Sosyalist dönemde Çin’de ortalama yaşam süresinin iki katına çıktığını (ortalama 32 yıldan 65’e) ve büyük şehir Şanghay’daki bebek ölüm oranının New York’takinden daha düşük olduğunu öğrenemediniz mi?

Çin’de kadınların tarihte ilk kez sanatsal değeri yüksek ve devrimci içeriğe ilham veren yapımlarda başrol oynadığı devrimci baleler de dahil olmak üzere Kültür Devrimi yoluyla ortaya çıkan devrimci kültürü unuttunuz mu (ya da bir şekilde kaçırdınız mı?). Özellikle kapitalist yönetimin ve sömürünün geri kalan yönlerinin ortadan kaldırıldığı ve yerine yeni özgürleştirici sosyalist ilişkiler biçimlerinin konduğu, halk kitlelerinin ihtiyaçlarını karşılamaya yönelik planlı bir sosyalist ekonominin gelişimini yönlendiren “devrimi kavrayın, üretimi teşvik edin” sloganı ve yaklaşımında yoğunlaşarak ve zalimce sömürülen koşullar altında rekabet halindeki kapitalistlerin amansız kâr dürtülerinin hizmetinde emeği yabancılaştırmaya dayanmak yerine, dünya devrimini destekleyen Kültür Devrimi yoluyla sosyalist Çin ekonomisindeki radikal dönüşümleri unuttunuz mu (ya da bir şekilde gözden mi kaçırdınız?)

Çin’deki Kültür Devrimi’nin, insanlık tarihinde gerçekten kitlesel demokrasinin en büyük çiçeklenmesini içerdiği gerçeğini bir şekilde gözden kaçırdınız mı? Bu süreç kelimenin tam anlamıyla, özellikle çok sayıda genç olan yüz milyonlarca insanı içeriyordu, insanlar kapitalist sömürüyü ve baskıcı sosyal ilişkileri teşvik eden hükümet yetkililerini ve politikalarını eleştiren “büyük karakterli posterleri” ve diğer kitlesel ifade biçimleri üretiyordu.

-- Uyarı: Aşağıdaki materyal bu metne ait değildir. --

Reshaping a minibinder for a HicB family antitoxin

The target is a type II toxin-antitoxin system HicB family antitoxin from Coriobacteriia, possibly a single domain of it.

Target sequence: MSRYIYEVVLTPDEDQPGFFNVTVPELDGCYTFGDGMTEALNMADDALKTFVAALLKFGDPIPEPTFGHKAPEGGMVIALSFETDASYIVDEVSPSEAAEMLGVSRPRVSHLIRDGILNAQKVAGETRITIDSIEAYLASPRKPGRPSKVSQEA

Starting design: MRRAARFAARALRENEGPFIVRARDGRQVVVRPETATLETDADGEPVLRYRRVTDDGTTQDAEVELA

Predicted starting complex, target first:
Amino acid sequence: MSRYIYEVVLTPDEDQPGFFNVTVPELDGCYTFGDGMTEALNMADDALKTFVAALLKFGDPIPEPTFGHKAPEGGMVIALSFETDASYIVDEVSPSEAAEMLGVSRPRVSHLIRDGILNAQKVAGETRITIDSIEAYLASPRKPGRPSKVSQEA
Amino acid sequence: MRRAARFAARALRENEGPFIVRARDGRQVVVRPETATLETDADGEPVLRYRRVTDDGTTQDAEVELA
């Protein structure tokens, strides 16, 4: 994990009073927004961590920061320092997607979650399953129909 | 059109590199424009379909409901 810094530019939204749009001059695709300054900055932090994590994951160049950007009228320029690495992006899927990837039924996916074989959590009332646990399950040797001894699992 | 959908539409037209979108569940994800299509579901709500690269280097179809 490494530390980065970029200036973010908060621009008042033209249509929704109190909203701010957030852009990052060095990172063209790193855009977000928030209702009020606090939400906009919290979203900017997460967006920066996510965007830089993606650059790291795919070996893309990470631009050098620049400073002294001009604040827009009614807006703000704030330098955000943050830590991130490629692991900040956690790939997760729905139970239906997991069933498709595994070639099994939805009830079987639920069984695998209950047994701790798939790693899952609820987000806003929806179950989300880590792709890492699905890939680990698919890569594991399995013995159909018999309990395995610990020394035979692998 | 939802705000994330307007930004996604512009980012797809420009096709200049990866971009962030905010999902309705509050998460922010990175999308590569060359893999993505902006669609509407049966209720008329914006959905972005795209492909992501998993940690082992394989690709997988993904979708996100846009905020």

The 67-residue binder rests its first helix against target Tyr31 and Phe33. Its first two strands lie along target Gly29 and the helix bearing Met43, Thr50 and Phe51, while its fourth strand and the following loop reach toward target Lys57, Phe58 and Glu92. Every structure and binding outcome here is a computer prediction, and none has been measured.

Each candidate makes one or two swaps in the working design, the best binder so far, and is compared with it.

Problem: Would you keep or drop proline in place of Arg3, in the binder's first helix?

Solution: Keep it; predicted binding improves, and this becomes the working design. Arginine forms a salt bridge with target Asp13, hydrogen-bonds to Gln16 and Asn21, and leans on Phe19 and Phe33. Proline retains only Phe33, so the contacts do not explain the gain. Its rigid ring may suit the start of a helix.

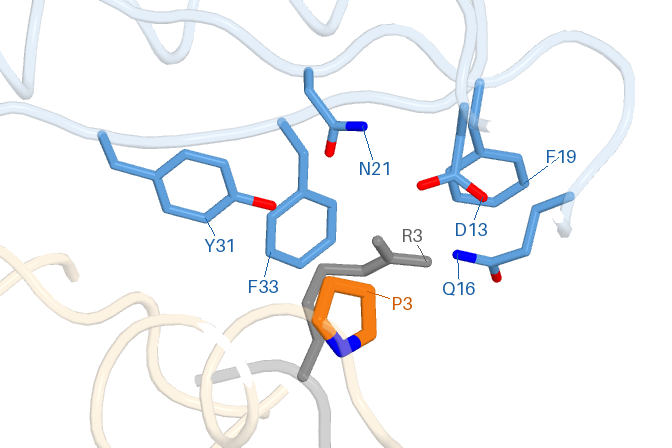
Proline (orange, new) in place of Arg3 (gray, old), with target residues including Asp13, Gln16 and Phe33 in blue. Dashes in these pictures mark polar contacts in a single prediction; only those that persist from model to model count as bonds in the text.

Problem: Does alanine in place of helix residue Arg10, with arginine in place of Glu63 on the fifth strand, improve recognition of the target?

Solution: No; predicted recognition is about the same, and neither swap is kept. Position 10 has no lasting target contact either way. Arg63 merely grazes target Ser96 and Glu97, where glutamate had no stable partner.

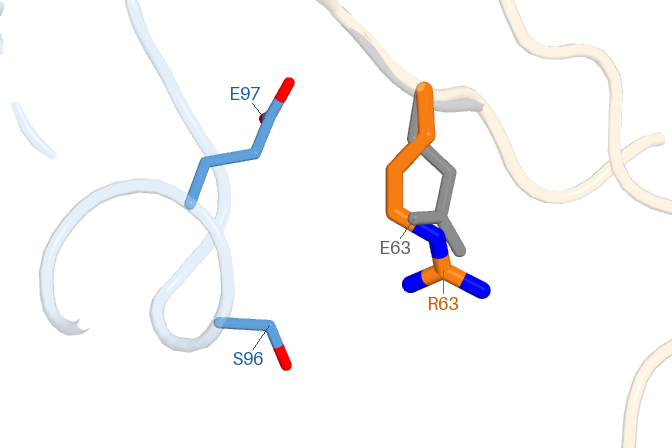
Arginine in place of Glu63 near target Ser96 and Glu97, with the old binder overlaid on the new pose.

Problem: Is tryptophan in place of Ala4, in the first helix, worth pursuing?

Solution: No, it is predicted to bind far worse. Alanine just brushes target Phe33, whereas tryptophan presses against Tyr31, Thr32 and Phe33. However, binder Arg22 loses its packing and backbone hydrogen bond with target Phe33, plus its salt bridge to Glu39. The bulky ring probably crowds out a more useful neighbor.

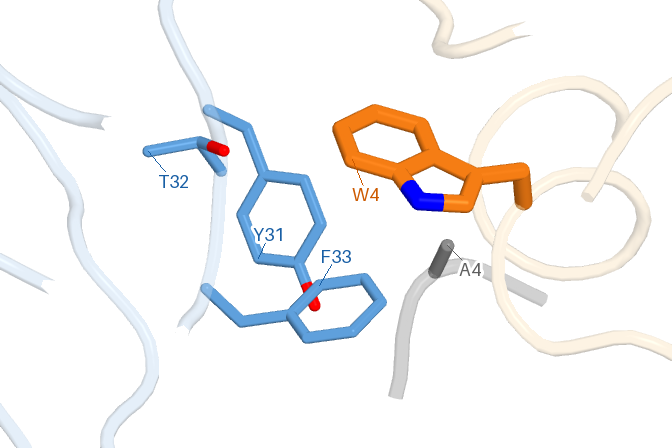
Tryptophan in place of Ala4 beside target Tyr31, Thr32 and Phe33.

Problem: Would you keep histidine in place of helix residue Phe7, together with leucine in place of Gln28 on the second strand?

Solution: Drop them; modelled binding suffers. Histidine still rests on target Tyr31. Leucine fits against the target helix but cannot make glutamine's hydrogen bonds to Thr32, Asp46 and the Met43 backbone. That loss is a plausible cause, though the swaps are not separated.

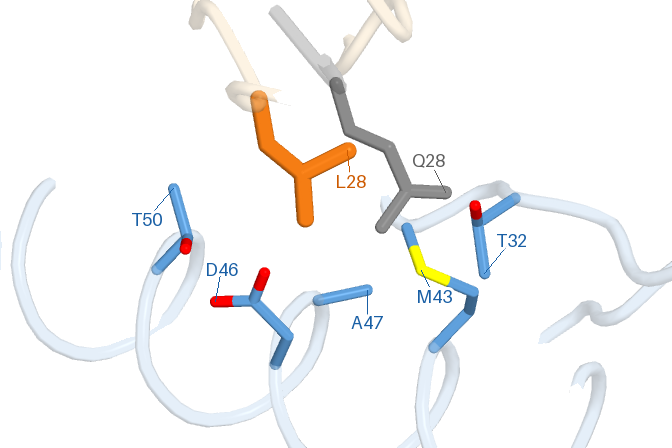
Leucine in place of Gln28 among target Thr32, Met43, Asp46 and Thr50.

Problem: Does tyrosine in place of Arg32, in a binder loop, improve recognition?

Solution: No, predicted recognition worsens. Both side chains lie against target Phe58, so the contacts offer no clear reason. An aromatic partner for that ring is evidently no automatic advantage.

Bu evre, Çin’de ve genel olarak dünyada devrimci dönüşümle ilgili meseleler üzerinde kitlesel bir tartışma ve ideolojik mücadele süreciydi. Ve Mao’nun başını çektiği devrimci önderlik, bu kitlesel dışavurumu destekledi. Evet, bu bazı aşırılıkları içeriyordu. Bazı aşırılıkları içermeyen gerçekten büyük bir devrimci yükseliş ne zaman oldu? Ancak bu aşırılıklar, emperyalistlerin ve bu devrimci yükselişten nefret eden ve ona karşı çıkan diğerleri tarafından fazlasıyla abartıldı (ve diğer “aşırılıklar” icat edildi). Gerçek şu ki, Mao bu aşırılıklara karşı çıkmak ve mücadeleyi ana hedeflerine yönlendirmek için eleştirilerde bulundu ve ekonomide, siyasi yapılarda, toplumsal ilişkilerde, ideoloji ve kültürde daha ileri devrimci dönüşümler gerçekleştirebilmek ve otorite konumundaki insanların kapitalizmi yeniden kurma hamlelerini yenmede kendisi somut rehberlik sağlamıştır.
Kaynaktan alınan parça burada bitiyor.